- [WHAT IS NEEDED]
Determine how many lines of the data below contain "contact", then give only that number.

- [MATERIAL PROVIDED]

^^^^^^^^^^^^^^^^

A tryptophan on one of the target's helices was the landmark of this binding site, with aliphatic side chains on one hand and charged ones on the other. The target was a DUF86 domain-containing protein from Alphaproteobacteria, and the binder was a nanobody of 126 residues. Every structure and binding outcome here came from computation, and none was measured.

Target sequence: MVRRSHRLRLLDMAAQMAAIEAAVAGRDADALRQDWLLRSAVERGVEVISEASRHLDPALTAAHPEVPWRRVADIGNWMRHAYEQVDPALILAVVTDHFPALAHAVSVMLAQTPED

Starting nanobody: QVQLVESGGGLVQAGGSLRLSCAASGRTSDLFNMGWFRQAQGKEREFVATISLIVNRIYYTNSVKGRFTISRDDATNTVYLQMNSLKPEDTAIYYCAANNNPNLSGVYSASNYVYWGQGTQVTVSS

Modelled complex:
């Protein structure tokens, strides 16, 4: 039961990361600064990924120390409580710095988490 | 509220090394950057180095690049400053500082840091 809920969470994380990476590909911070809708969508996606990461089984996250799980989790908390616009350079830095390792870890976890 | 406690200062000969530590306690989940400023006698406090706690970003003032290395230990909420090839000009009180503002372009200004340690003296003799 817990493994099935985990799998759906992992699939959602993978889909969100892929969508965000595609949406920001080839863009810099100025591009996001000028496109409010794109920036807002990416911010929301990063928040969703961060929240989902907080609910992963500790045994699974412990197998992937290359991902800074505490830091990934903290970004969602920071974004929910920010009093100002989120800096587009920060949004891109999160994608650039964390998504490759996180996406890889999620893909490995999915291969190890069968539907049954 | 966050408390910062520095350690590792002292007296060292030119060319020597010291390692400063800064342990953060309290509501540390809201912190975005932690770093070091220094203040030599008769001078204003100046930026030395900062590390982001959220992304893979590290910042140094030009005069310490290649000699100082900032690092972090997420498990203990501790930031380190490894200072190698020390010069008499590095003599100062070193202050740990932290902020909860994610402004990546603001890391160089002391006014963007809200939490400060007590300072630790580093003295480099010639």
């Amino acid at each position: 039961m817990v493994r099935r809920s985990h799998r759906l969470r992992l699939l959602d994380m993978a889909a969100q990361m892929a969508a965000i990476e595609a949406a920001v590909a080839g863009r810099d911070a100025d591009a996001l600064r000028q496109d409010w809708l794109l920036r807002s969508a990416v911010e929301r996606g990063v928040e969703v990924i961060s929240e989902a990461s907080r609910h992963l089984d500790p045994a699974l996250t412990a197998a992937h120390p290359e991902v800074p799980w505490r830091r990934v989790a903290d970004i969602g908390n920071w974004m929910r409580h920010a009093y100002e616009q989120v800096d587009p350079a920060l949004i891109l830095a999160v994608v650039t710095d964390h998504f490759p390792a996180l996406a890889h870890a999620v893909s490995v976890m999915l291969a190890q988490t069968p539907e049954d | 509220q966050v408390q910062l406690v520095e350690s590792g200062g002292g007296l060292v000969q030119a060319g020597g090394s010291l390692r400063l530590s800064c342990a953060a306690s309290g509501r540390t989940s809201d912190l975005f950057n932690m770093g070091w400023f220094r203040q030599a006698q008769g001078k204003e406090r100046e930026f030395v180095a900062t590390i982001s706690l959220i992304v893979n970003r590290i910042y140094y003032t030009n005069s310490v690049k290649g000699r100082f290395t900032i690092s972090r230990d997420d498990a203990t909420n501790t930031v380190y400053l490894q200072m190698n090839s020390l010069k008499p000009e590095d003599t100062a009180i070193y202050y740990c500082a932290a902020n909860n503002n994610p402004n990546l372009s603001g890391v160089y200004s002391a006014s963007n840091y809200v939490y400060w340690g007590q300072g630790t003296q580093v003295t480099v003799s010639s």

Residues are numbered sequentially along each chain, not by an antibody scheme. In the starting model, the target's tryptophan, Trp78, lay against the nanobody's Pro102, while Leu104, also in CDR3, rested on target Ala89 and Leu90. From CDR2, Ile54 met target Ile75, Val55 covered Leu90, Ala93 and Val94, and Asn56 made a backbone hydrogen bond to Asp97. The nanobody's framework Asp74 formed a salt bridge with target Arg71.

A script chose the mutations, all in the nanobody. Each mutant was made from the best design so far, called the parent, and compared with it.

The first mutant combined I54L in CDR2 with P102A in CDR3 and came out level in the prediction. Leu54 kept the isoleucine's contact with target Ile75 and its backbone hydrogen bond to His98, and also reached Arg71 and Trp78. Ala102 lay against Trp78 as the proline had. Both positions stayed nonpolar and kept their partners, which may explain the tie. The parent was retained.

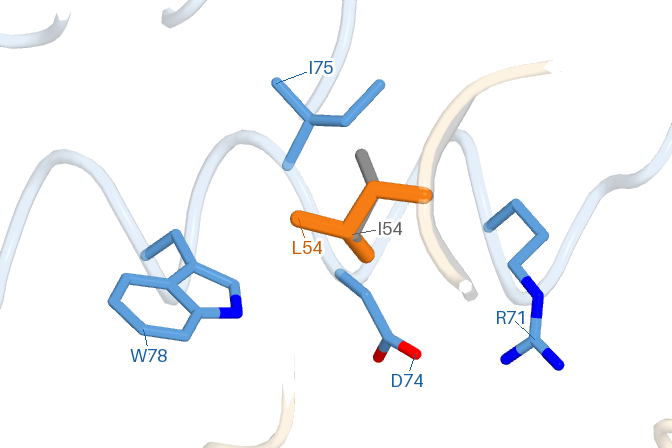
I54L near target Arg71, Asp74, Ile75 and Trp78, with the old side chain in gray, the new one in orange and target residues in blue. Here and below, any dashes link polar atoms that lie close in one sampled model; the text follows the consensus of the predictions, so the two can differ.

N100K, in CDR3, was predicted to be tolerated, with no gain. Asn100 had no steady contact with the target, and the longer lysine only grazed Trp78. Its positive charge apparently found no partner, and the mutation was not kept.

^^^^^^^^^^^^^^^^

- [COMPLETED EXERCISE]
2